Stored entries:
····················

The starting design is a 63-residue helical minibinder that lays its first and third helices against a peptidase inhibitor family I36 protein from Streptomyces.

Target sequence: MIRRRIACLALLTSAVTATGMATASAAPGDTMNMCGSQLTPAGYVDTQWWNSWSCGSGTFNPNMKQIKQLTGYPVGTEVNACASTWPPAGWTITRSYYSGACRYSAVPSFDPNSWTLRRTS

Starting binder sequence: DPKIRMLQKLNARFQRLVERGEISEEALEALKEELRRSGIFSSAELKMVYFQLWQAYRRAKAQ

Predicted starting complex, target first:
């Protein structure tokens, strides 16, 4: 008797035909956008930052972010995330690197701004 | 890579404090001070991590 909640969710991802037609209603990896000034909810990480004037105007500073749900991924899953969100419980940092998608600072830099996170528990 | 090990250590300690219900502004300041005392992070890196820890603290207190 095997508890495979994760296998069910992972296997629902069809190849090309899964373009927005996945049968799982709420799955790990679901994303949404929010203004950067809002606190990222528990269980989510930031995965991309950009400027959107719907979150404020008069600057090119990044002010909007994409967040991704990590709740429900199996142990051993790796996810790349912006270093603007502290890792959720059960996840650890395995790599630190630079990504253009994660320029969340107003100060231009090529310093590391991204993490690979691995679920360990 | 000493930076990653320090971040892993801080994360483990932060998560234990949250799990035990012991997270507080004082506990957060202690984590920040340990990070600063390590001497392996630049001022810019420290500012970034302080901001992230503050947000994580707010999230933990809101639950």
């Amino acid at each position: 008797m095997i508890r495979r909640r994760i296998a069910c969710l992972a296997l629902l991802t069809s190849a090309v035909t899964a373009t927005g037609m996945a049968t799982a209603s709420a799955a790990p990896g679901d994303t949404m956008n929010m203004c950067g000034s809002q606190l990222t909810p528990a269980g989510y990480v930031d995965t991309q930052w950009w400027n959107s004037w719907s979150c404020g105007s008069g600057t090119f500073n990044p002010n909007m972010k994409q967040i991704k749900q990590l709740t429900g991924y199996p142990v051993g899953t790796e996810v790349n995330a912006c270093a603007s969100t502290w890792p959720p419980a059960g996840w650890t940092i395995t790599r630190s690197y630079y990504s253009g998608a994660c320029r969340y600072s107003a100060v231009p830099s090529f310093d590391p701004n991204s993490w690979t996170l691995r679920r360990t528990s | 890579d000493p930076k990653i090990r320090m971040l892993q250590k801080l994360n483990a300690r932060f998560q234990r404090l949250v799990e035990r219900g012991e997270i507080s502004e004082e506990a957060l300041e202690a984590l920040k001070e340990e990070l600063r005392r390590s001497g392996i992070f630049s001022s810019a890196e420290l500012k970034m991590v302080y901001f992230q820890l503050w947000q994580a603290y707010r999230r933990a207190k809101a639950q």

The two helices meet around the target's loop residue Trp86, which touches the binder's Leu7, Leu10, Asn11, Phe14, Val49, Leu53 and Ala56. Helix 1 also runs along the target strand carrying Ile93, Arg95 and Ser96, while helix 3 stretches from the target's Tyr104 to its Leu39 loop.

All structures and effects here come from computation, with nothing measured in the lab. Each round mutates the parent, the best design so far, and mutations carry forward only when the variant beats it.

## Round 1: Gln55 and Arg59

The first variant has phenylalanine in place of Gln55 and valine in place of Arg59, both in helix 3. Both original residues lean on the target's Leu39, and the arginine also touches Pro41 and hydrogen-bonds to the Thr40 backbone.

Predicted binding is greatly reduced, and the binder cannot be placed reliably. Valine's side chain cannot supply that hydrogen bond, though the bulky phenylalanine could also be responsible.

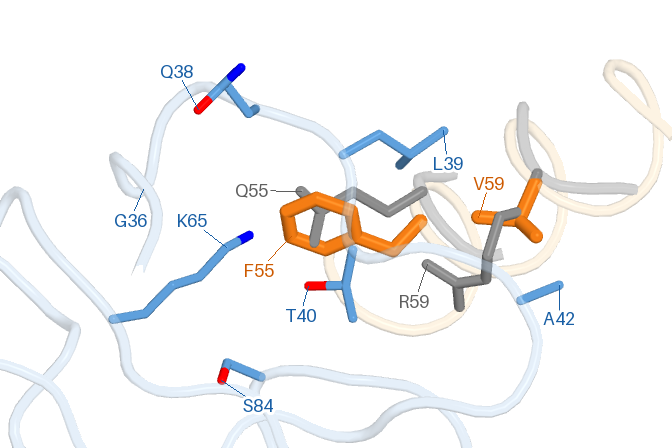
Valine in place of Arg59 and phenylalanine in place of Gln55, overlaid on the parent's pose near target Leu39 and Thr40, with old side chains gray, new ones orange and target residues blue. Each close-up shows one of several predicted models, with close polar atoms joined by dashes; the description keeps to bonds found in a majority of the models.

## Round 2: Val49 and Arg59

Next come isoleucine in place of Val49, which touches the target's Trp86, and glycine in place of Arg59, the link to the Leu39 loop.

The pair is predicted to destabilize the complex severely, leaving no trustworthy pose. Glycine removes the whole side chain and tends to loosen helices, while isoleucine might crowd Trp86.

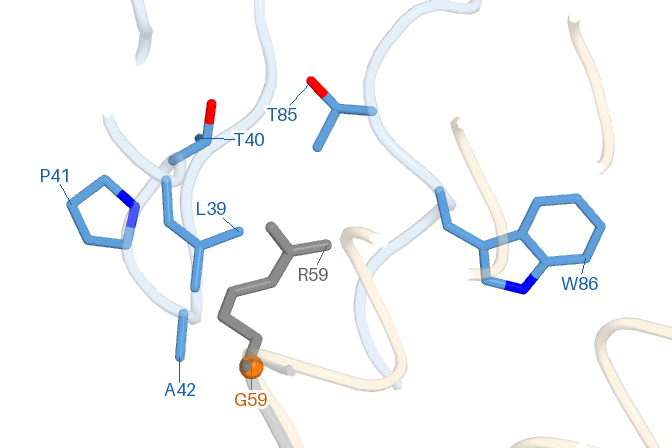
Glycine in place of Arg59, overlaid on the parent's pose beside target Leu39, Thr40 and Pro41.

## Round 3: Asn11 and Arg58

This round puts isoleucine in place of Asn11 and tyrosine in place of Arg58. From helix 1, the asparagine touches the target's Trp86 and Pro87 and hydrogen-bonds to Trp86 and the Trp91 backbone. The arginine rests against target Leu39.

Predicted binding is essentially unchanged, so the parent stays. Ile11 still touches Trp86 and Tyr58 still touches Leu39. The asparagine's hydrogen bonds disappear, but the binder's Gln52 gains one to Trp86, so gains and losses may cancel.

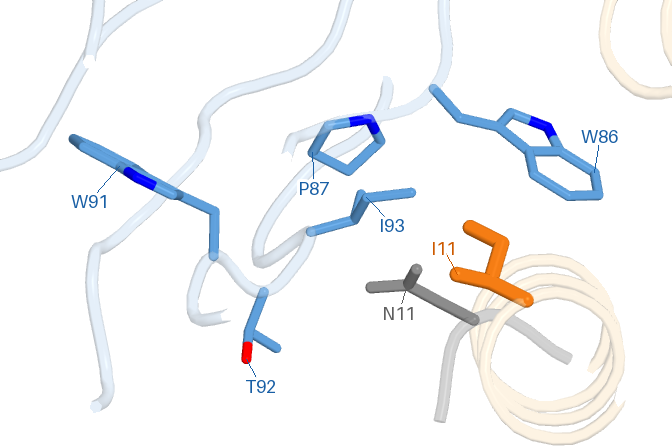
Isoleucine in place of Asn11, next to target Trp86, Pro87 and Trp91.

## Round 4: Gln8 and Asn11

····················

TASK DETAILS:
Gather and copy every line of the data in which the string "helices" is found.

OUTPUT FOR THIS TASK:
The starting design is a 63-residue helical minibinder that lays its first and third helices against a peptidase inhibitor family I36 protein from Streptomyces.
The two helices meet around the target's loop residue Trp86, which touches the binder's Leu7, Leu10, Asn11, Phe14, Val49, Leu53 and Ala56. Helix 1 also runs along the target strand carrying Ile93, Arg95 and Ser96, while helix 3 stretches from the target's Tyr104 to its Leu39 loop.
The pair is predicted to destabilize the complex severely, leaving no trustworthy pose. Glycine removes the whole side chain and tends to loosen helices, while isoleucine might crowd Trp86.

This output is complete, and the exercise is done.